▶ EXERCISE REQUIREMENTS
For this exercise, write out the full listing that follows exactly and skip its pictures.

*** DATA PROVIDED ***

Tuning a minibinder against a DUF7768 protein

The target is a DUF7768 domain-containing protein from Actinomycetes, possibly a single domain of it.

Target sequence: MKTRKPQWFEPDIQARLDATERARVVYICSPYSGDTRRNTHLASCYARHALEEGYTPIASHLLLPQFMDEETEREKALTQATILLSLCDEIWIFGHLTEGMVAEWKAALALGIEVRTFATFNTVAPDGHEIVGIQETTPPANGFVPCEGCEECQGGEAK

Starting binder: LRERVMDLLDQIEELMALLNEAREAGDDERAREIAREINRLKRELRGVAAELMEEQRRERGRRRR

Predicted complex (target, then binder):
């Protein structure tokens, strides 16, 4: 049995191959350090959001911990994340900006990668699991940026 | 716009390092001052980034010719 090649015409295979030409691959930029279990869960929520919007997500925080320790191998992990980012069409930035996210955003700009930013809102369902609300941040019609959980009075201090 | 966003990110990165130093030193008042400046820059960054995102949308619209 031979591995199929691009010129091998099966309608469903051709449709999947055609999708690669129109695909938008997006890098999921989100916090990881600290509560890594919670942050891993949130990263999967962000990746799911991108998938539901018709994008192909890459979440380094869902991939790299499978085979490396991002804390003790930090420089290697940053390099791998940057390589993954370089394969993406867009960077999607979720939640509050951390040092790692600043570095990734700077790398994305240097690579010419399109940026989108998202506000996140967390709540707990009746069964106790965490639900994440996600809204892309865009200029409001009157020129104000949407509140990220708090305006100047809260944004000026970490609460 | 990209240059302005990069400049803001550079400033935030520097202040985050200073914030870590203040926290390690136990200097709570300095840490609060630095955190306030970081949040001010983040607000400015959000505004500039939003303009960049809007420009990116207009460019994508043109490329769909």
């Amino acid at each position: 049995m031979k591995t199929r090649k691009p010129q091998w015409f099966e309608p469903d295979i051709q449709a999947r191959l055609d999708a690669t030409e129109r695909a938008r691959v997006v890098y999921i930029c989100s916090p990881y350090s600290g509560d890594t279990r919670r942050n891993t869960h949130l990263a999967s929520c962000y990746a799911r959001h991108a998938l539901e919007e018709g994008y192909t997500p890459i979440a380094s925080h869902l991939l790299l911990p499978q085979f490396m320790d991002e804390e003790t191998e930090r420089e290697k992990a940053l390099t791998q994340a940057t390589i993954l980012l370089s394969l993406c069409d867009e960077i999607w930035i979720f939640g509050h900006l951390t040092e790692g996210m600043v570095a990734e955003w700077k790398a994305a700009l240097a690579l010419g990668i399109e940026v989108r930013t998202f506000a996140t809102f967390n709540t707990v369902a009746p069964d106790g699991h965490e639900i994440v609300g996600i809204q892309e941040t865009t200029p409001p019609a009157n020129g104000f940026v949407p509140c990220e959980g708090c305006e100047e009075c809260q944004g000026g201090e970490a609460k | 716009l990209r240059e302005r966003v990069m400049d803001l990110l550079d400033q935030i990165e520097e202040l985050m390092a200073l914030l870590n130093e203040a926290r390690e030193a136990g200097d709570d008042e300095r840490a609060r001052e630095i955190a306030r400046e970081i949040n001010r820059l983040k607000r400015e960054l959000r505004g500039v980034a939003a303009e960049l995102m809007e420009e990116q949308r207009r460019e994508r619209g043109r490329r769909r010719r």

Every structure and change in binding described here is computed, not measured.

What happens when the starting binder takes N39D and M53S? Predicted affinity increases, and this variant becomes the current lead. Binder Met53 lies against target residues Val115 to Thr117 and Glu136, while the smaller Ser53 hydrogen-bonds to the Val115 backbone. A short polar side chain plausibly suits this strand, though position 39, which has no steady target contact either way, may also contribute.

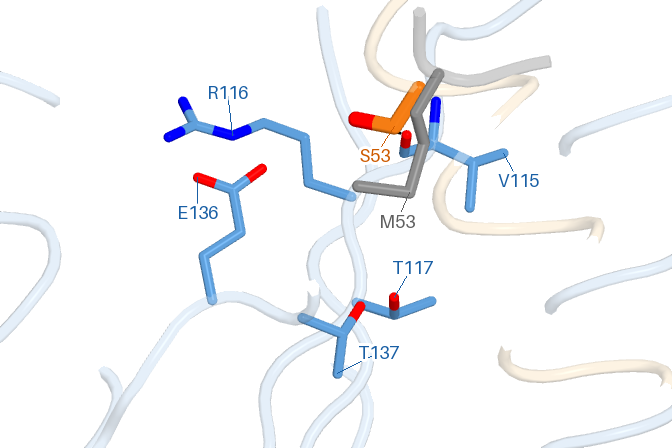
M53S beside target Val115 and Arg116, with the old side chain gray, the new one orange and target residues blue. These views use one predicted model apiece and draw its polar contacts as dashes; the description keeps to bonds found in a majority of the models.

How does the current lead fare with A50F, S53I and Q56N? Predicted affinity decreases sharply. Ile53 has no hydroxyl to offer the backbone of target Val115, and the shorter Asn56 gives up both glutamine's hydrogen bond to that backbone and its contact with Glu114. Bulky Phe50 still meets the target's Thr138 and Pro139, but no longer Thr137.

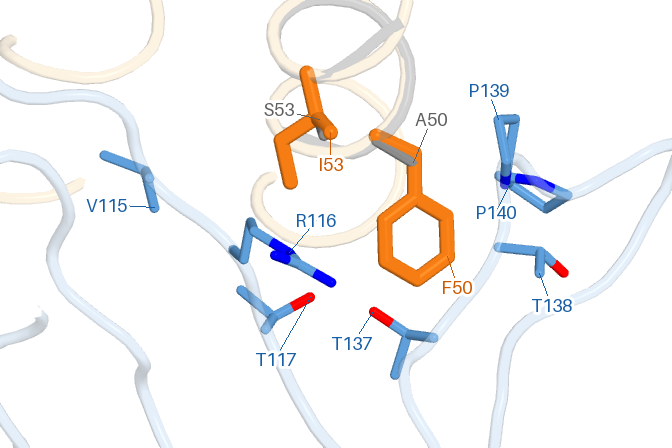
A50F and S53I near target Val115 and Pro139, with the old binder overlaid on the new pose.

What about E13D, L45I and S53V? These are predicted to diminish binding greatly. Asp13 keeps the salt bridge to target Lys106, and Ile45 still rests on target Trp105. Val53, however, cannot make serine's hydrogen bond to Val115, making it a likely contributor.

*** End of DATA PROVIDED ***

▶ SOLVED EXERCISE
Tuning a minibinder against a DUF7768 protein

The target is a DUF7768 domain-containing protein from Actinomycetes, possibly a single domain of it.

Target sequence: MKTRKPQWFEPDIQARLDATERARVVYICSPYSGDTRRNTHLASCYARHALEEGYTPIASHLLLPQFMDEETEREKALTQATILLSLCDEIWIFGHLTEGMVAEWKAALALGIEVRTFATFNTVAPDGHEIVGIQETTPPANGFVPCEGCEECQGGEAK

Starting binder: LRERVMDLLDQIEELMALLNEAREAGDDERAREIAREINRLKRELRGVAAELMEEQRRERGRRRR

Predicted complex (target, then binder):
């Protein structure tokens, strides 16, 4: 049995191959350090959001911990994340900006990668699991940026 | 716009390092001052980034010719 090649015409295979030409691959930029279990869960929520919007997500925080320790191998992990980012069409930035996210955003700009930013809102369902609300941040019609959980009075201090 | 966003990110990165130093030193008042400046820059960054995102949308619209 031979591995199929691009010129091998099966309608469903051709449709999947055609999708690669129109695909938008997006890098999921989100916090990881600290509560890594919670942050891993949130990263999967962000990746799911991108998938539901018709994008192909890459979440380094869902991939790299499978085979490396991002804390003790930090420089290697940053390099791998940057390589993954370089394969993406867009960077999607979720939640509050951390040092790692600043570095990734700077790398994305240097690579010419399109940026989108998202506000996140967390709540707990009746069964106790965490639900994440996600809204892309865009200029409001009157020129104000949407509140990220708090305006100047809260944004000026970490609460 | 990209240059302005990069400049803001550079400033935030520097202040985050200073914030870590203040926290390690136990200097709570300095840490609060630095955190306030970081949040001010983040607000400015959000505004500039939003303009960049809007420009990116207009460019994508043109490329769909």
């Amino acid at each position: 049995m031979k591995t199929r090649k691009p010129q091998w015409f099966e309608p469903d295979i051709q449709a999947r191959l055609d999708a690669t030409e129109r695909a938008r691959v997006v890098y999921i930029c989100s916090p990881y350090s600290g509560d890594t279990r919670r942050n891993t869960h949130l990263a999967s929520c962000y990746a799911r959001h991108a998938l539901e919007e018709g994008y192909t997500p890459i979440a380094s925080h869902l991939l790299l911990p499978q085979f490396m320790d991002e804390e003790t191998e930090r420089e290697k992990a940053l390099t791998q994340a940057t390589i993954l980012l370089s394969l993406c069409d867009e960077i999607w930035i979720f939640g509050h900006l951390t040092e790692g996210m600043v570095a990734e955003w700077k790398a994305a700009l240097a690579l010419g990668i399109e940026v989108r930013t998202f506000a996140t809102f967390n709540t707990v369902a009746p069964d106790g699991h965490e639900i994440v609300g996600i809204q892309e941040t865009t200029p409001p019609a009157n020129g104000f940026v949407p509140c990220e959980g708090c305006e100047e009075c809260q944004g000026g201090e970490a609460k | 716009l990209r240059e302005r966003v990069m400049d803001l990110l550079d400033q935030i990165e520097e202040l985050m390092a200073l914030l870590n130093e203040a926290r390690e030193a136990g200097d709570d008042e300095r840490a609060r001052e630095i955190a306030r400046e970081i949040n001010r820059l983040k607000r400015e960054l959000r505004g500039v980034a939003a303009e960049l995102m809007e420009e990116q949308r207009r460019e994508r619209g043109r490329r769909r010719r």

Every structure and change in binding described here is computed, not measured.

What happens when the starting binder takes N39D and M53S? Predicted affinity increases, and this variant becomes the current lead. Binder Met53 lies against target residues Val115 to Thr117 and Glu136, while the smaller Ser53 hydrogen-bonds to the Val115 backbone. A short polar side chain plausibly suits this strand, though position 39, which has no steady target contact either way, may also contribute.

M53S beside target Val115 and Arg116, with the old side chain gray, the new one orange and target residues blue. These views use one predicted model apiece and draw its polar contacts as dashes; the description keeps to bonds found in a majority of the models.

How does the current lead fare with A50F, S53I and Q56N? Predicted affinity decreases sharply. Ile53 has no hydroxyl to offer the backbone of target Val115, and the shorter Asn56 gives up both glutamine's hydrogen bond to that backbone and its contact with Glu114. Bulky Phe50 still meets the target's Thr138 and Pro139, but no longer Thr137.

A50F and S53I near target Val115 and Pro139, with the old binder overlaid on the new pose.

What about E13D, L45I and S53V? These are predicted to diminish binding greatly. Asp13 keeps the salt bridge to target Lys106, and Ile45 still rests on target Trp105. Val53, however, cannot make serine's hydrogen bond to Val115, making it a likely contributor.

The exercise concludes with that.